ScienCell's human FAS ELISA Kit is based on standard sandwich enzyme-linked immune-sorbent assay technology. Human FAS-specific monoclonal antibodies are pre-coated onto 8 x 12 divisible strips. The human specific detection polyclonal antibodies are biotinylated. The test samples and biotinylated detection antibodies are subsequently added to the wells and then washed with PBS or TBS buffer. Avidin-Biotin-Peroxidase Complex is added and unbound conjugates are washed away with PBS or TBS buffer. HRP substrate TMB is used to visualize HRP enzymatic reaction. TMB is catalyzed by HRP to produce a blue color product that change into yellow after adding acidic stop solution. The intensity of yellow is proportional to the amount of human FAS amount captured in strips.
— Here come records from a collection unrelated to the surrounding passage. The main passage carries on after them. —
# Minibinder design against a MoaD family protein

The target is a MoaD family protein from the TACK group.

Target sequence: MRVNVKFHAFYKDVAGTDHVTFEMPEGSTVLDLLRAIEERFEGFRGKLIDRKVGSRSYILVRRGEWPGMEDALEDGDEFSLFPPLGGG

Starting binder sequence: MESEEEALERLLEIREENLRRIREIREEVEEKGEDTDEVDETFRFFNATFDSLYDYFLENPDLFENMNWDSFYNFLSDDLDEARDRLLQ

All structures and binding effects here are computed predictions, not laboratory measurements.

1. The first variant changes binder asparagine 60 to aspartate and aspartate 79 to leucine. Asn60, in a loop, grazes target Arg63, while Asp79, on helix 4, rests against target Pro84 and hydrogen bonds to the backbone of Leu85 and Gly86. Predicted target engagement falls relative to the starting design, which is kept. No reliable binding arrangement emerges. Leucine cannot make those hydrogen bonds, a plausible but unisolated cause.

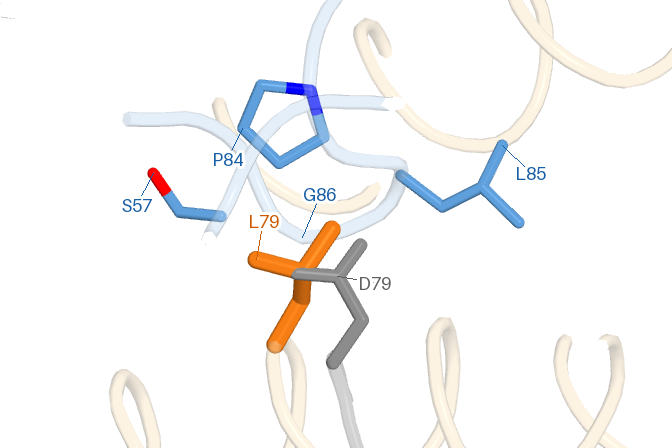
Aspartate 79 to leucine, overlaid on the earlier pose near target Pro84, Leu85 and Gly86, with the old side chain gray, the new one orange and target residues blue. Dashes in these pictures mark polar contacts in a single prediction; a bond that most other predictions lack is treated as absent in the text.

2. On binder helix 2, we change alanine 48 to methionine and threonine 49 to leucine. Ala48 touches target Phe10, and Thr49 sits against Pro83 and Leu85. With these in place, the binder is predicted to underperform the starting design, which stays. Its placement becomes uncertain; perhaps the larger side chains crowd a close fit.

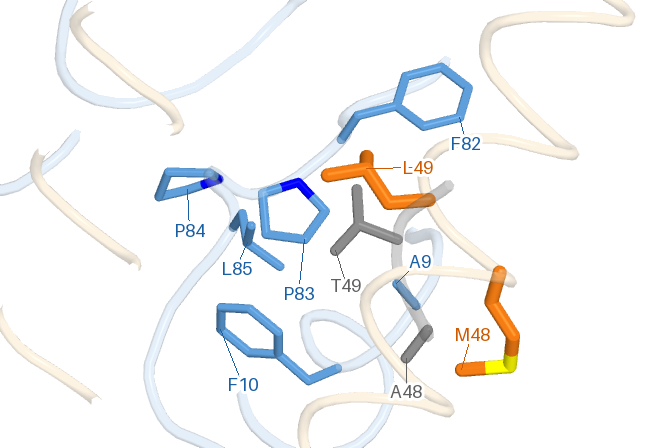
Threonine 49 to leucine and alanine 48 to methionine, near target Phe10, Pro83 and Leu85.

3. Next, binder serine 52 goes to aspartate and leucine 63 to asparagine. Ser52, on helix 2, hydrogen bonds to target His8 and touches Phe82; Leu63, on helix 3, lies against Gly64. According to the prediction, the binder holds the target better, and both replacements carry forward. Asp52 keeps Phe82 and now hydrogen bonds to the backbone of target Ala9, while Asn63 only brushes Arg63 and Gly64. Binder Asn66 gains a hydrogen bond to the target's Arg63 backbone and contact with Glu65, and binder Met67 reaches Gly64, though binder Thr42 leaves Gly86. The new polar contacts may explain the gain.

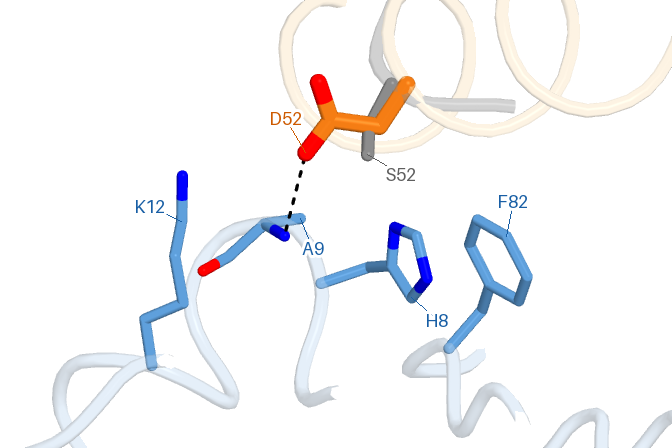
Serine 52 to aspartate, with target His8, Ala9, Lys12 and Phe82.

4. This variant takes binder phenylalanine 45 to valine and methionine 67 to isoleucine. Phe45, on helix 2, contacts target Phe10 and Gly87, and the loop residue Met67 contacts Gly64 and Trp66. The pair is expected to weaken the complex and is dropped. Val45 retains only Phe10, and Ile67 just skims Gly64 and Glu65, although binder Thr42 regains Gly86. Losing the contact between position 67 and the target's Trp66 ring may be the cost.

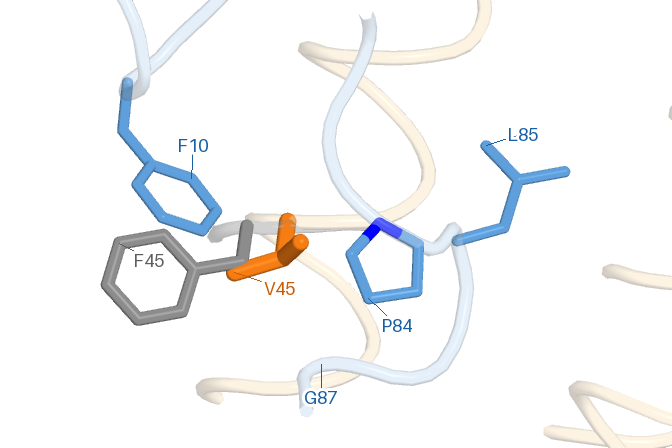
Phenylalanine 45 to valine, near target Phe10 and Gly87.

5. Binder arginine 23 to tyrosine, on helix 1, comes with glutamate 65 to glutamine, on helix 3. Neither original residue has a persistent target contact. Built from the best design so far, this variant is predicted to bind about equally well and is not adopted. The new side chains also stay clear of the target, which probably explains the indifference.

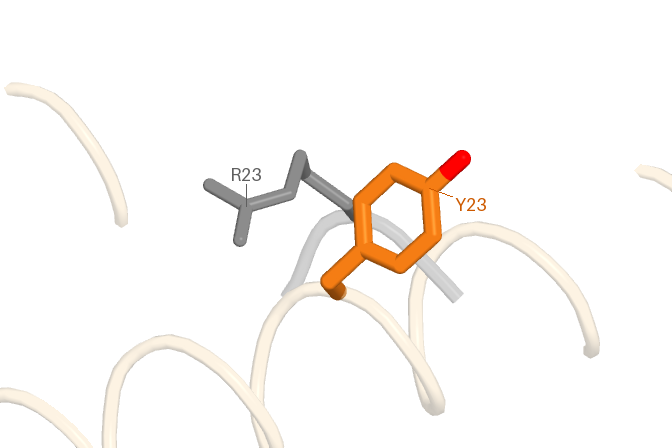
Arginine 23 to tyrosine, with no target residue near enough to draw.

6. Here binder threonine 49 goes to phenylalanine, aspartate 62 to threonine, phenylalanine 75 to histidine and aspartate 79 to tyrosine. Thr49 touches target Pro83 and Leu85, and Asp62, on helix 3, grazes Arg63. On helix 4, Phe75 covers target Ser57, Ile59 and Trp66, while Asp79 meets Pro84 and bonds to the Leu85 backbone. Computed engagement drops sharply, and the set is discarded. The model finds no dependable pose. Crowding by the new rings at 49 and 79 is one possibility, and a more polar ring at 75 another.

|Country of Manufacture||United States|
|Product Use||This product is for research use only. It is not approved for use in humans, animals, or in vitro diagnostic procedures.|
|Storage||Store at 4°C For Frequent use, at -20°C For infrequent use. Avoid multiple Freeze-thaw cycles.|
|Shipping Info||Shipped on gel ice.|
|References|| 1. Dhein, J.; Walczak, H.; Baumler, C.; Debatin, K.-M.; Krammer, P. H. Autocrine T-cell suicide mediated by APO-1/(Fas/CD95). Nature 373: 438-441, 1995.
2. Itoh, N.; Yonehara, S.; Ishii, A.; Yonehara, M.; Mizushima, S.-I.; Sameshima, M.; Hase, A.; Seto, Y.; Nagata, S. The polypeptide encoded by the cDNA for human cell surface antigen Fas can mediate apoptosis. Cell 66: 233-243, 1991.
3. Oehm, A.; Behrmann, I.; Falk, W.; Pawlita, M.; Maier, G.; Klas, C.; Li-Weber, M.; Richards, S.; Dhein, J.; Trauth, B. C.; Ponstingl, H.; Krammer, P. H. Purification and molecular cloning of the APO-1 cell surface antigen, a member of the tumor necrosis factor/nerve growth factor receptor superfamily: sequence identity with the FAS antigen. J. Biol. Chem. 267: 10709-10715, 1992.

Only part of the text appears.